[Extracted records]
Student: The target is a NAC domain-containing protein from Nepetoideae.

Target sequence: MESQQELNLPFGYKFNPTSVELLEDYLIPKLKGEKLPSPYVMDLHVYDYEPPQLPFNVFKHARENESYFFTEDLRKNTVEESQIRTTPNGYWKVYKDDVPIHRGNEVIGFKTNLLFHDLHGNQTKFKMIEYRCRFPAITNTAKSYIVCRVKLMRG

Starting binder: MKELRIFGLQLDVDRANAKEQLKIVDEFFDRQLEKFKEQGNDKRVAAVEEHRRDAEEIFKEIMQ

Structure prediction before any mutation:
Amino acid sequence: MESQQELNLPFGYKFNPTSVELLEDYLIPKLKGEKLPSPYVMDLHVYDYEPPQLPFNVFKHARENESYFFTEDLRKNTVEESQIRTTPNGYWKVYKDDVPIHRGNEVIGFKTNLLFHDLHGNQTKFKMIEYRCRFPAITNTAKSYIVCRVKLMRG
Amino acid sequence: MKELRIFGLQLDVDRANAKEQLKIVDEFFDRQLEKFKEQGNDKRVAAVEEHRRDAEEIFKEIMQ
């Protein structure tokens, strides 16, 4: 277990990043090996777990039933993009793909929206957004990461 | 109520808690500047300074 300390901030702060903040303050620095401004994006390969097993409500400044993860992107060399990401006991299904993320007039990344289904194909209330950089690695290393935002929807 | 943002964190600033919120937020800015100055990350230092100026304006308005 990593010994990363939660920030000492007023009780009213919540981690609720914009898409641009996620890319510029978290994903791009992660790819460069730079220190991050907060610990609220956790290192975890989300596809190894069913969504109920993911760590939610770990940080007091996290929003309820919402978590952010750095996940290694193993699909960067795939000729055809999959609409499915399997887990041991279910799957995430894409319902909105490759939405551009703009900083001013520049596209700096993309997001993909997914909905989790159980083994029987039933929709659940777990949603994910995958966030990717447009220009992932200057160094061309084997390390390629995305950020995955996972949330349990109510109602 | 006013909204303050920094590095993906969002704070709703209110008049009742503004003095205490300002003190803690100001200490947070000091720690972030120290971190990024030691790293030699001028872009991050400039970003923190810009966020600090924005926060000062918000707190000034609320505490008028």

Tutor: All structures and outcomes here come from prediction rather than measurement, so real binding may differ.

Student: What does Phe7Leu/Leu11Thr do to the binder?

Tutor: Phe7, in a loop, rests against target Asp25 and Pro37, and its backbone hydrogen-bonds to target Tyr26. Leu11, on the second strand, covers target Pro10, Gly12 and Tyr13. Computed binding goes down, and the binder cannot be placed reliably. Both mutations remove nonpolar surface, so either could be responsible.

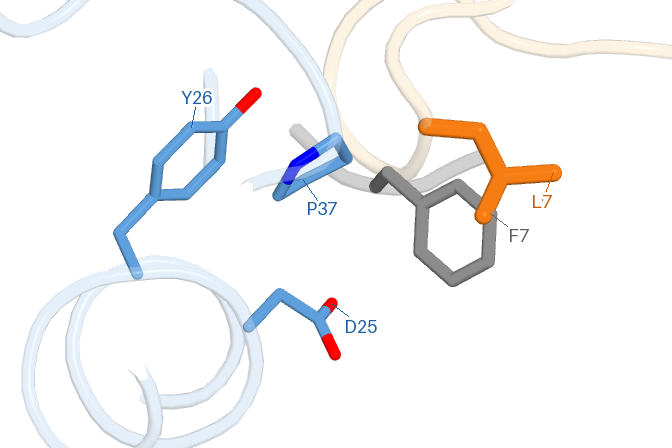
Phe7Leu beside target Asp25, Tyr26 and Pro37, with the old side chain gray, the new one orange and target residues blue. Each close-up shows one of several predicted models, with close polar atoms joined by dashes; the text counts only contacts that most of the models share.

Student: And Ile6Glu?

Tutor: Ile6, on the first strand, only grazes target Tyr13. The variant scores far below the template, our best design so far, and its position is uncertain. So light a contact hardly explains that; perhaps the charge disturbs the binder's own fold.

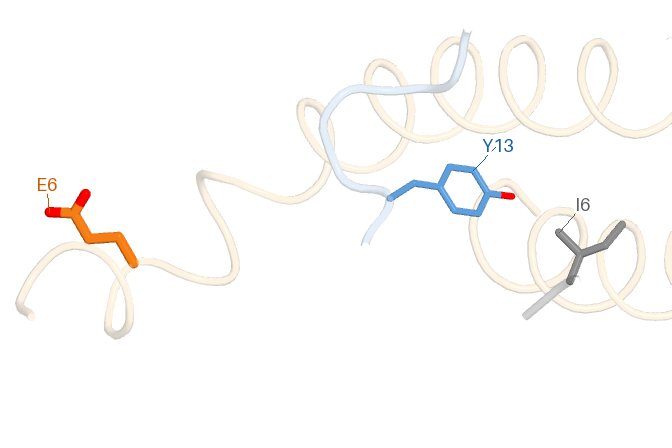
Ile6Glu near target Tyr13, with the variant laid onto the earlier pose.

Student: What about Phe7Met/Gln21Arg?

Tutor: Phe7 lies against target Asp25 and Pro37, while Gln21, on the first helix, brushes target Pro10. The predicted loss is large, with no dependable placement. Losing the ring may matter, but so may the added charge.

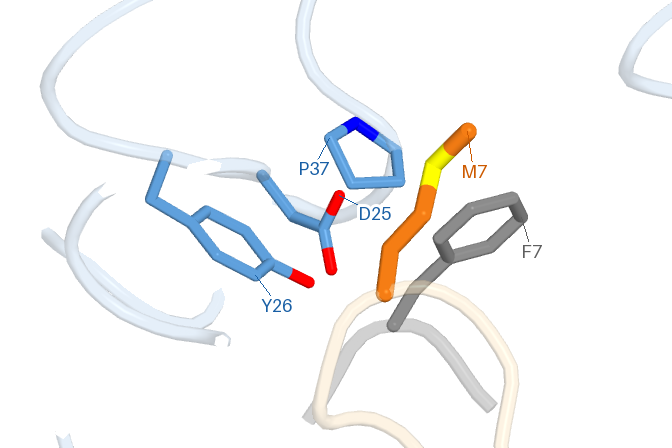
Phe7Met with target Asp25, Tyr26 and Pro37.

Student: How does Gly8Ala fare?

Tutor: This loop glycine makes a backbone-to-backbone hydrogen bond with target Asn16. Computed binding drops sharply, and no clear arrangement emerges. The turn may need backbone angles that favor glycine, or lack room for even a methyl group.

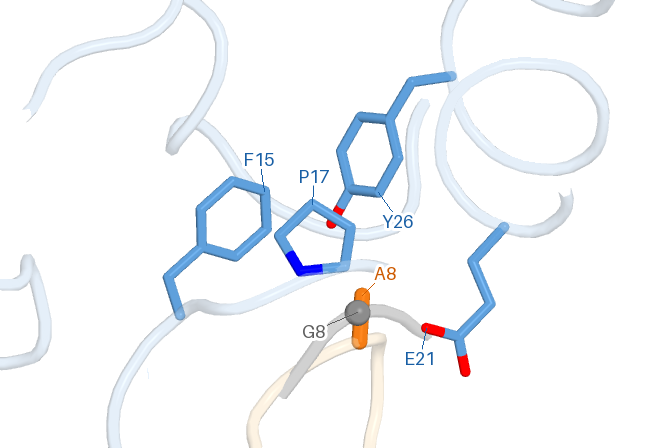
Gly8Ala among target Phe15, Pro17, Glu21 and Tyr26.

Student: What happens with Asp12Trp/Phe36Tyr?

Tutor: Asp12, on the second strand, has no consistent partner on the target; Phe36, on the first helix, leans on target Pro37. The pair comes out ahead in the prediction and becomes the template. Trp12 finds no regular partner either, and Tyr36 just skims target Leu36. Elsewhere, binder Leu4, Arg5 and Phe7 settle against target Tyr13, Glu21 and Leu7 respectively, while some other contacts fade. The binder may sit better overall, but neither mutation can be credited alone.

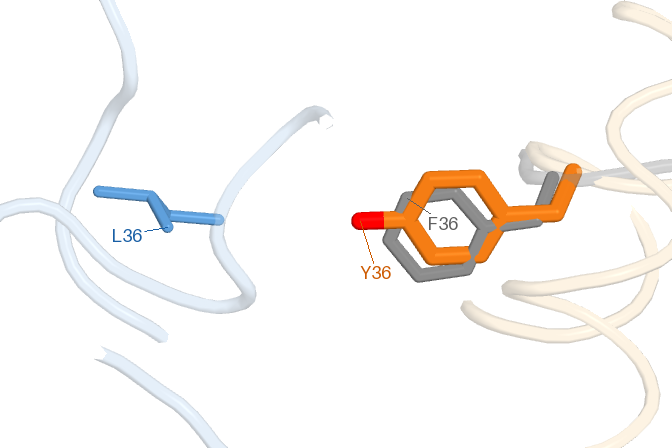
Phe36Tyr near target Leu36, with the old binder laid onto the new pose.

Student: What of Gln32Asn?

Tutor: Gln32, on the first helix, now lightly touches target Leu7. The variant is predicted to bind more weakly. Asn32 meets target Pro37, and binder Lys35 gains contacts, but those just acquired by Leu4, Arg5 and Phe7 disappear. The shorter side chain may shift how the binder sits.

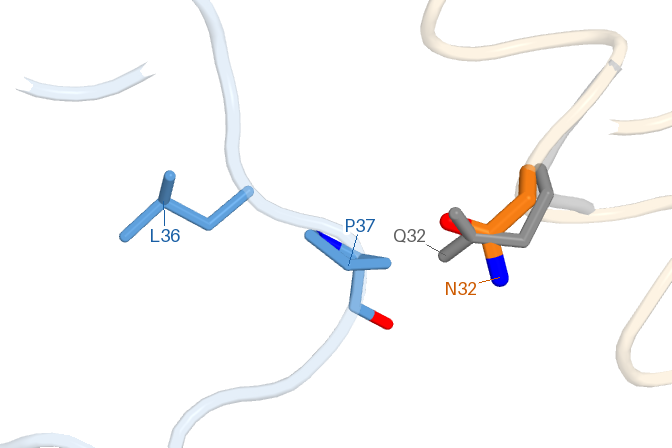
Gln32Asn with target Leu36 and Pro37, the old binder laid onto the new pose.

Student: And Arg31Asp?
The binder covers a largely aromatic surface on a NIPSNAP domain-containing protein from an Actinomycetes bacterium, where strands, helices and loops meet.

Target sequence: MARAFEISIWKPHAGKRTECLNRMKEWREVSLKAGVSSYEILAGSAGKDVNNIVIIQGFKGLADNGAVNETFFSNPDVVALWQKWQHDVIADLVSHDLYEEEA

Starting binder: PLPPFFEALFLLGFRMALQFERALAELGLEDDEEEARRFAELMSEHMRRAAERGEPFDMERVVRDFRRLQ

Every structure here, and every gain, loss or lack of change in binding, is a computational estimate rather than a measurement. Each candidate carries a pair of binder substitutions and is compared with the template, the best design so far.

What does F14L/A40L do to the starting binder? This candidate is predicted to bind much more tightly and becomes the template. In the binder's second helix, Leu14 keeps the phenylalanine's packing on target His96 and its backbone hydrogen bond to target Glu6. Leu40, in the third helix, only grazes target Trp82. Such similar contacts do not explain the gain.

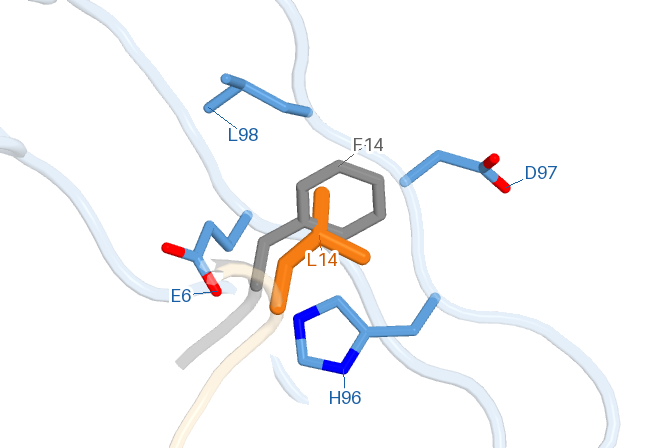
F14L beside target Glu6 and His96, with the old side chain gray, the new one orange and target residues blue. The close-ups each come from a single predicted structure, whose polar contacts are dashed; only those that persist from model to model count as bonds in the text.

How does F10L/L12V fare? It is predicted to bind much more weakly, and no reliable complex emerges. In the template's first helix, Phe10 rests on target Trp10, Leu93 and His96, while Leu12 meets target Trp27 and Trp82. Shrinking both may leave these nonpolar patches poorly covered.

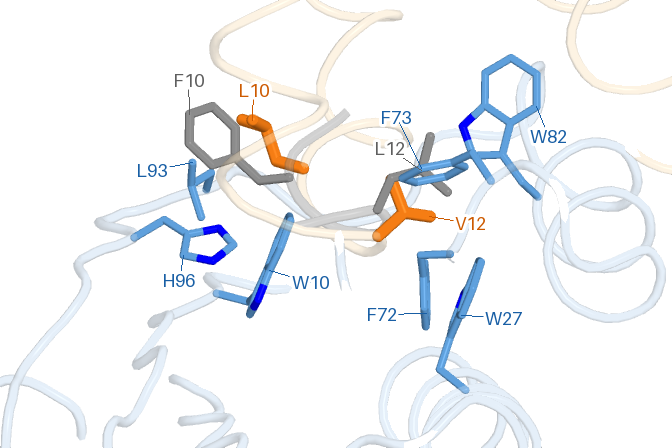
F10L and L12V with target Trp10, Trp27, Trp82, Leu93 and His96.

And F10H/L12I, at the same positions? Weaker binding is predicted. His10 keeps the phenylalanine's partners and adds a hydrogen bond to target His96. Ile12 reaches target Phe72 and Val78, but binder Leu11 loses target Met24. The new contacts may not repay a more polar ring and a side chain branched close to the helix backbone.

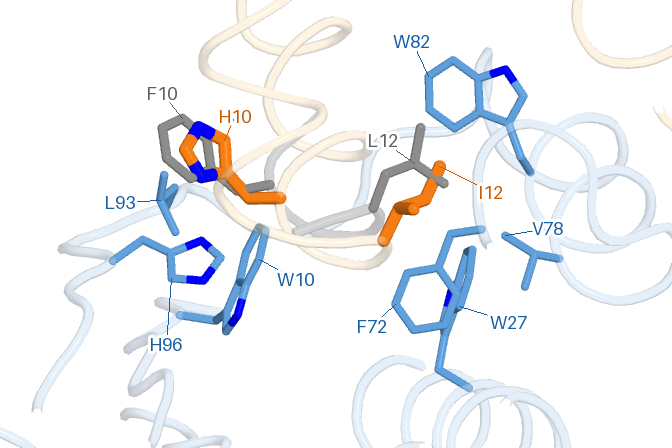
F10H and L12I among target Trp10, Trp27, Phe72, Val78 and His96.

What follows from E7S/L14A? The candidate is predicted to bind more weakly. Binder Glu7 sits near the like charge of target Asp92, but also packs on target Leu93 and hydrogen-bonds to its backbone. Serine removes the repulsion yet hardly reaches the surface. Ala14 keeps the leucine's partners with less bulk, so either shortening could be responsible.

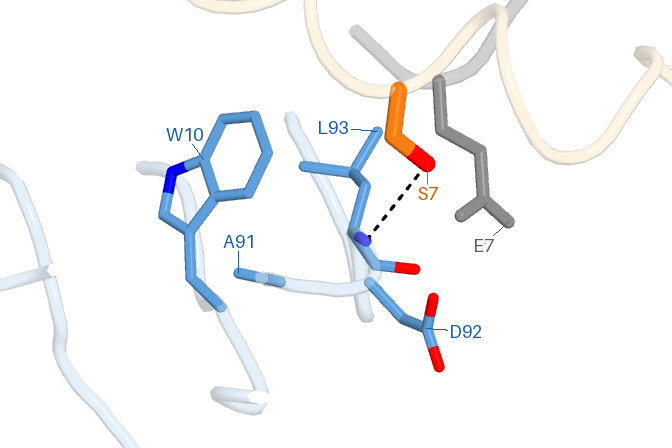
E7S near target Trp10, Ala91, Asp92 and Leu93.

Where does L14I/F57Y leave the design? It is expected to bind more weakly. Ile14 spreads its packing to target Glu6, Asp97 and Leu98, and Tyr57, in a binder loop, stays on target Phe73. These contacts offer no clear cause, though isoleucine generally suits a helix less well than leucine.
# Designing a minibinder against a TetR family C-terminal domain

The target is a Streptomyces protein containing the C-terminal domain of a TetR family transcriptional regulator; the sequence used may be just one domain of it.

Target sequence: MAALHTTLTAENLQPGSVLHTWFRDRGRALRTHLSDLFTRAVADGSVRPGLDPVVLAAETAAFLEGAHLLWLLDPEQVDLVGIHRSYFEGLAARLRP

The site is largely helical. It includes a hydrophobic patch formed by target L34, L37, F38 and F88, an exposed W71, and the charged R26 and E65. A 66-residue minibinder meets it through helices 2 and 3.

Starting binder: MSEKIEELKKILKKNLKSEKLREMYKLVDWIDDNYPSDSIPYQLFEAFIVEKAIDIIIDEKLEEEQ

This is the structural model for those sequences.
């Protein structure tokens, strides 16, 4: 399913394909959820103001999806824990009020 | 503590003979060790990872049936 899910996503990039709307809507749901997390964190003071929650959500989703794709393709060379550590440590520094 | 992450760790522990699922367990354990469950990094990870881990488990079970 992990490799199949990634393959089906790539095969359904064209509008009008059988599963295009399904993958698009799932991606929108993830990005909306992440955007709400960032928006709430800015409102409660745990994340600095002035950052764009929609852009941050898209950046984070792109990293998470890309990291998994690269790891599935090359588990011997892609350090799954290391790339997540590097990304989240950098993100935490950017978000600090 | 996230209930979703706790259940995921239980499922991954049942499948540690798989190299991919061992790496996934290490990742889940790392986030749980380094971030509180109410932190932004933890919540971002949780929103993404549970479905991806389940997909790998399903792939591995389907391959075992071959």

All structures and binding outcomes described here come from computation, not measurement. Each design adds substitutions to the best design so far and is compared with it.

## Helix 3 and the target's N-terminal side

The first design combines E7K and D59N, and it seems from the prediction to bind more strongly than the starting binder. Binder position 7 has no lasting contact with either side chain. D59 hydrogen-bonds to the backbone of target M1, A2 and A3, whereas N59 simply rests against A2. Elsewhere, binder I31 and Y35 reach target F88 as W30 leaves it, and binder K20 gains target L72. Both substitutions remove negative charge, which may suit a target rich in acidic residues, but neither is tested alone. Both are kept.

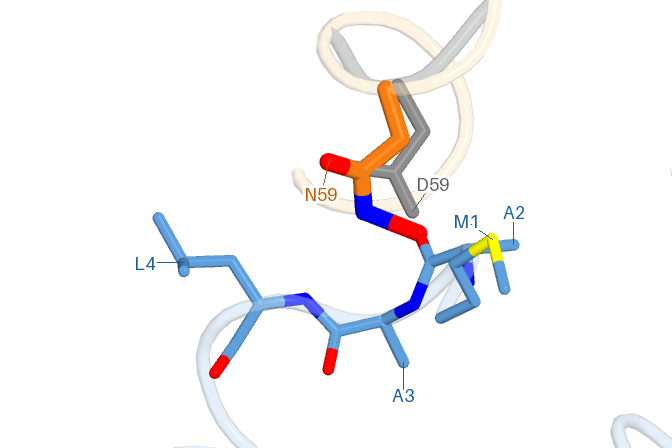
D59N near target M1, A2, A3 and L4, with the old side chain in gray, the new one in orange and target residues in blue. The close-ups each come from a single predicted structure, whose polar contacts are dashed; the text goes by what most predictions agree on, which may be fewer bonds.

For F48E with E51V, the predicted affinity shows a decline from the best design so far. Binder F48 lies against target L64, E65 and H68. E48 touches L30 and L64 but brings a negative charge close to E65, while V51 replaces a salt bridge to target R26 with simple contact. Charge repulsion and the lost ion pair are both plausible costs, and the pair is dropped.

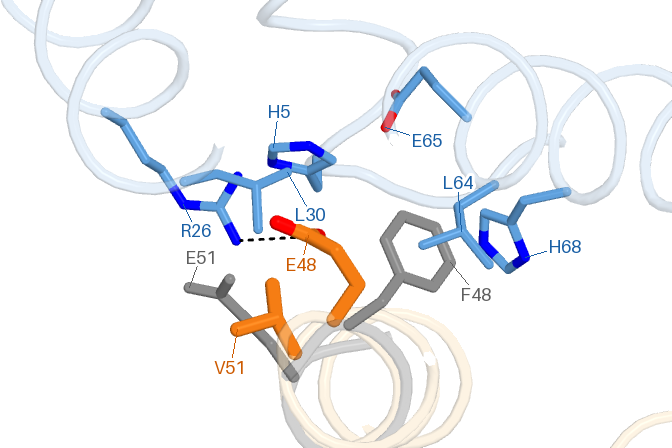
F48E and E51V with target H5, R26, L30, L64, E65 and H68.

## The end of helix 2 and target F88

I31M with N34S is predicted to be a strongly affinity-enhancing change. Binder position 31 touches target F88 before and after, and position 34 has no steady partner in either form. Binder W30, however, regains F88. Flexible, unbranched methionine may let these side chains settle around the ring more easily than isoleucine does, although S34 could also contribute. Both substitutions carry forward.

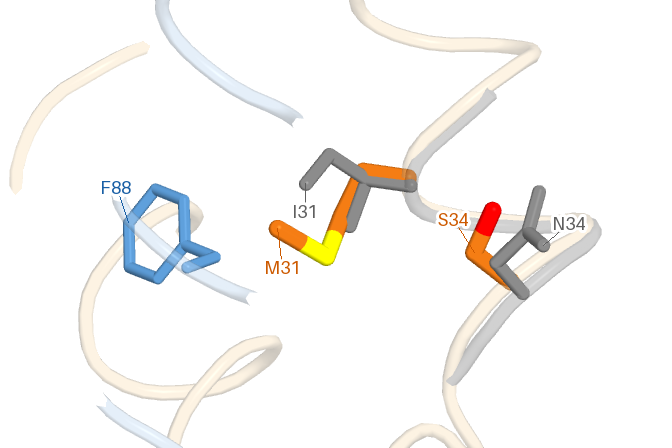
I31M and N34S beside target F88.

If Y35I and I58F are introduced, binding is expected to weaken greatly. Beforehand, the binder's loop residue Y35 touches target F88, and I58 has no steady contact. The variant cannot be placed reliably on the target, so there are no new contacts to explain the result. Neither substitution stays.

# About this task:
Working from the records above, write out verbatim only the lines from the line containing "Student: And Arg31Asp?" through the line containing "What does F14L/A40L".

# Answer box:
Student: And Arg31Asp?
The binder covers a largely aromatic surface on a NIPSNAP domain-containing protein from an Actinomycetes bacterium, where strands, helices and loops meet.

Target sequence: MARAFEISIWKPHAGKRTECLNRMKEWREVSLKAGVSSYEILAGSAGKDVNNIVIIQGFKGLADNGAVNETFFSNPDVVALWQKWQHDVIADLVSHDLYEEEA

Starting binder: PLPPFFEALFLLGFRMALQFERALAELGLEDDEEEARRFAELMSEHMRRAAERGEPFDMERVVRDFRRLQ

Every structure here, and every gain, loss or lack of change in binding, is a computational estimate rather than a measurement. Each candidate carries a pair of binder substitutions and is compared with the template, the best design so far.

What does F14L/A40L do to the starting binder? This candidate is predicted to bind much more tightly and becomes the template. In the binder's second helix, Leu14 keeps the phenylalanine's packing on target His96 and its backbone hydrogen bond to target Glu6. Leu40, in the third helix, only grazes target Trp82. Such similar contacts do not explain the gain.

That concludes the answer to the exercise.